## Your assignment
In how many lines of the records does the word "target" appear? Reply with the number and nothing else.

## Source records
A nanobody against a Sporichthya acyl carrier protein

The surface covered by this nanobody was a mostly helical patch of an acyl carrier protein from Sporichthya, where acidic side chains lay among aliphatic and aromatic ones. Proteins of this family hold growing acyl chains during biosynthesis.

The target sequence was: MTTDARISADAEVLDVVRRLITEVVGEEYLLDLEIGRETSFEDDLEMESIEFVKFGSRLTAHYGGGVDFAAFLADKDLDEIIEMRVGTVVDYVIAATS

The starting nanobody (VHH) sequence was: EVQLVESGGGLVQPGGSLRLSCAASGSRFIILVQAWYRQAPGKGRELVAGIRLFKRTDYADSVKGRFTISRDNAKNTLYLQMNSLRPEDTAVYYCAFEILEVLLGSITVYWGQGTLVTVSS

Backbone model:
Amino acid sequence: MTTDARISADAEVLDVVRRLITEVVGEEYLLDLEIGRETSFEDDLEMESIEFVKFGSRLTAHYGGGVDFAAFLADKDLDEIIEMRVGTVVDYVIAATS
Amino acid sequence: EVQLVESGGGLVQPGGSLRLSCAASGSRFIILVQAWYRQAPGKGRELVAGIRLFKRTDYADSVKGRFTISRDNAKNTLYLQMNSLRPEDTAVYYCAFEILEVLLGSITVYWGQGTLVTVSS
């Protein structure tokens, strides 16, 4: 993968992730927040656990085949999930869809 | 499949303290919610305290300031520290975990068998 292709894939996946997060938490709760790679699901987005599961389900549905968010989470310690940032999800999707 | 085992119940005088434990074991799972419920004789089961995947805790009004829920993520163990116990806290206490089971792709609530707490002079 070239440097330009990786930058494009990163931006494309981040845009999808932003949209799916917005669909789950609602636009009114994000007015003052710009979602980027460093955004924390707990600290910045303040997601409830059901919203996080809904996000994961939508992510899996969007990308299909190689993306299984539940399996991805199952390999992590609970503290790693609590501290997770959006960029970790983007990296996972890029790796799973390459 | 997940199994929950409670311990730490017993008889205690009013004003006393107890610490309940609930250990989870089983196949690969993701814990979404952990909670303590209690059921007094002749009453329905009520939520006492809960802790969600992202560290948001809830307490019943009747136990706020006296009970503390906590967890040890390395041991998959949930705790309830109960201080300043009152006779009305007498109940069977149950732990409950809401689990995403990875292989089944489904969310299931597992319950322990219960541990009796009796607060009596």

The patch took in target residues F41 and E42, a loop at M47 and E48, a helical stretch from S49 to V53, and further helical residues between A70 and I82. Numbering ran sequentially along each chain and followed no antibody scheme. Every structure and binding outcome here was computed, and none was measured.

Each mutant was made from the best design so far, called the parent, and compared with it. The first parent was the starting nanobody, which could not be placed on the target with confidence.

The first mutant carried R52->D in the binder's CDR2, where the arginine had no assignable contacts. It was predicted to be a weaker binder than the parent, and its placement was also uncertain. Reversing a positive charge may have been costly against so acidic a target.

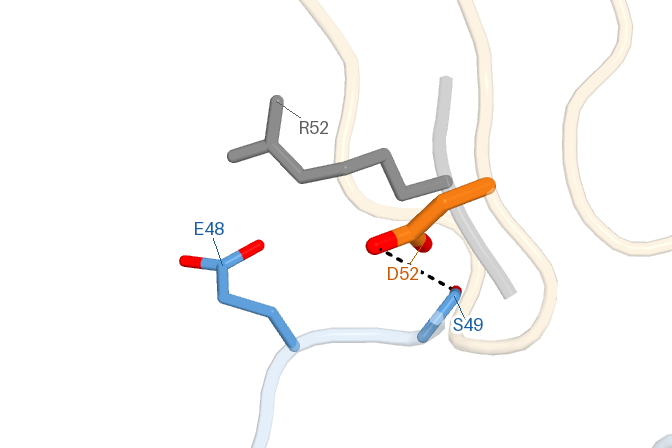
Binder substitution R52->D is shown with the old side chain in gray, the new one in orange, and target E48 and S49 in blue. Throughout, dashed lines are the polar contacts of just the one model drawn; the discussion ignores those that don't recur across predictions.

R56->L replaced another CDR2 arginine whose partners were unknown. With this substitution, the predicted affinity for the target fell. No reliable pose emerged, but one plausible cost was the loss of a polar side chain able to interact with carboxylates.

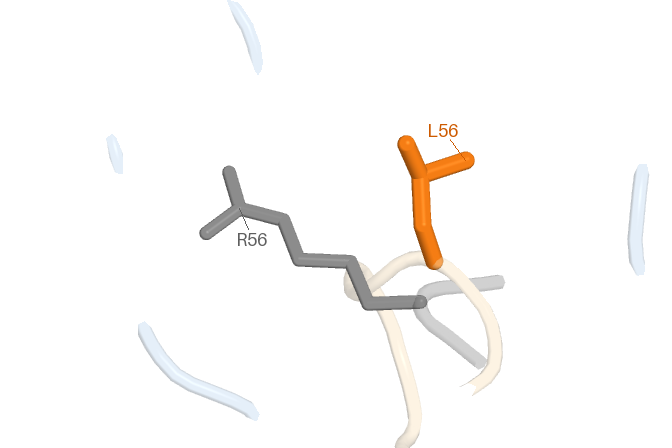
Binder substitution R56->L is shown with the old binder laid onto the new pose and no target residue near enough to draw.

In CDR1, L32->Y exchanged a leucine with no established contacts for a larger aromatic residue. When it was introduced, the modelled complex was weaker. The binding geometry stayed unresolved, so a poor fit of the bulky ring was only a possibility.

## Task result
7